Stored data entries

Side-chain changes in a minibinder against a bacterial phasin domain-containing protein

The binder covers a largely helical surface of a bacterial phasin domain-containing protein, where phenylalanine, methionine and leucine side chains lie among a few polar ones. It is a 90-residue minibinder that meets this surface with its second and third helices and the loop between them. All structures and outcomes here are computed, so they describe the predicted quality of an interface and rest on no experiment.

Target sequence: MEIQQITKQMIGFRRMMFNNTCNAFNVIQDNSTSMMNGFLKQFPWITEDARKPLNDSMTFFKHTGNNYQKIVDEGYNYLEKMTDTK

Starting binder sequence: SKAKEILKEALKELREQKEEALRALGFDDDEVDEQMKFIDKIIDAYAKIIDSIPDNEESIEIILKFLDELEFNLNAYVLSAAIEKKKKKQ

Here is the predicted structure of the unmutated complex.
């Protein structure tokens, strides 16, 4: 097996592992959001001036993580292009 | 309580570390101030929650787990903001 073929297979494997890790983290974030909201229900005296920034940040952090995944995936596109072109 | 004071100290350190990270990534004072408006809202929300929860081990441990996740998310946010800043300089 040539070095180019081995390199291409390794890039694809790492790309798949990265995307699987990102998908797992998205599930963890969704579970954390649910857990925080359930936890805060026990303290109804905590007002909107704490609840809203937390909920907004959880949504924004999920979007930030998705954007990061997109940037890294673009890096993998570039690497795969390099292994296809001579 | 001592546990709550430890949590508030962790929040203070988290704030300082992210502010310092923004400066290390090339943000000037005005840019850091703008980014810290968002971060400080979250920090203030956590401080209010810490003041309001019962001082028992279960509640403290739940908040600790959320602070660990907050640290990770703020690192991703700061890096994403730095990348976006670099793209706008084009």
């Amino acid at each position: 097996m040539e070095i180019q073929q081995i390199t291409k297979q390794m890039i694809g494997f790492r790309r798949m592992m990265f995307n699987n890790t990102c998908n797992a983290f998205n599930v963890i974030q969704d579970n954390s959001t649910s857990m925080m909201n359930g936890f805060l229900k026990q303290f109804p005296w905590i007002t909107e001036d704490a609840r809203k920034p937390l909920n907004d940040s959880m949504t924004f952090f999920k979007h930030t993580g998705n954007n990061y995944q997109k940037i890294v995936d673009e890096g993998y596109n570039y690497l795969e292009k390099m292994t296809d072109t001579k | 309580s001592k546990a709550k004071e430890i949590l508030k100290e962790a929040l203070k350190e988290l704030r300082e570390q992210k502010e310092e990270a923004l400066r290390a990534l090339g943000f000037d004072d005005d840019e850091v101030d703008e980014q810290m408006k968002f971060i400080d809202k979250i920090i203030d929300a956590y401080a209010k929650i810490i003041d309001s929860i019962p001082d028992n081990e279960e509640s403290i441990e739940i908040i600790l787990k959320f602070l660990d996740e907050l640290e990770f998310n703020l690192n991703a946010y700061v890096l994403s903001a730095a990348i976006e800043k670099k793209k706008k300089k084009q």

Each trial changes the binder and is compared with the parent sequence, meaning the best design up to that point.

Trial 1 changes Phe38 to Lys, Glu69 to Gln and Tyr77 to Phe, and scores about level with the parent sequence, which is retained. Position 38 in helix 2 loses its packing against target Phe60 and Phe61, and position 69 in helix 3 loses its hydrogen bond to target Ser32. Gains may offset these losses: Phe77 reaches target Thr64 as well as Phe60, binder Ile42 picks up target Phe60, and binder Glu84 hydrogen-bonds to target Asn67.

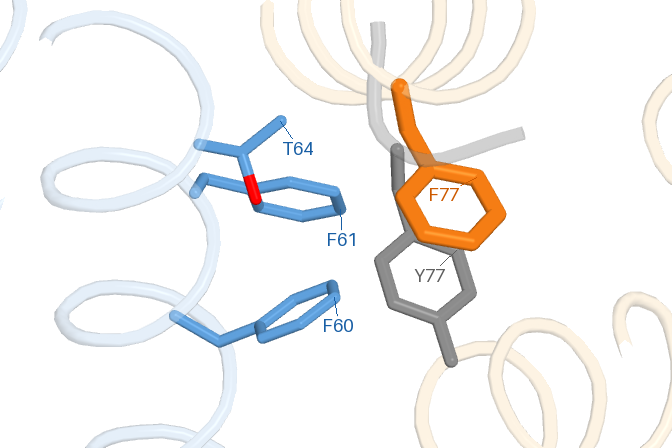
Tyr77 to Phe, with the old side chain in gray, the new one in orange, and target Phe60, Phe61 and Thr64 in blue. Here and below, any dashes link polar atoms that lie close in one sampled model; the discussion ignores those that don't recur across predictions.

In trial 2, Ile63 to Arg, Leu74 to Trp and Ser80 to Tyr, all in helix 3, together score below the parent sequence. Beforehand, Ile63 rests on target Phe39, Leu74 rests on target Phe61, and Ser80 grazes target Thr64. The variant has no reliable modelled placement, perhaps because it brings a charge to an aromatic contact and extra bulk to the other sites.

WHAT THE TASK REQUIRES:
Write out exactly the final stretch of the records: the line containing "Tyr77 to Phe, with" and every line after it, through the last, and nothing else.

ANSWER TO THE EXERCISE:
Tyr77 to Phe, with the old side chain in gray, the new one in orange, and target Phe60, Phe61 and Thr64 in blue. Here and below, any dashes link polar atoms that lie close in one sampled model; the discussion ignores those that don't recur across predictions.

In trial 2, Ile63 to Arg, Leu74 to Trp and Ser80 to Tyr, all in helix 3, together score below the parent sequence. Beforehand, Ile63 rests on target Phe39, Leu74 rests on target Phe61, and Ser80 grazes target Thr64. The variant has no reliable modelled placement, perhaps because it brings a charge to an aromatic contact and extra bulk to the other sites.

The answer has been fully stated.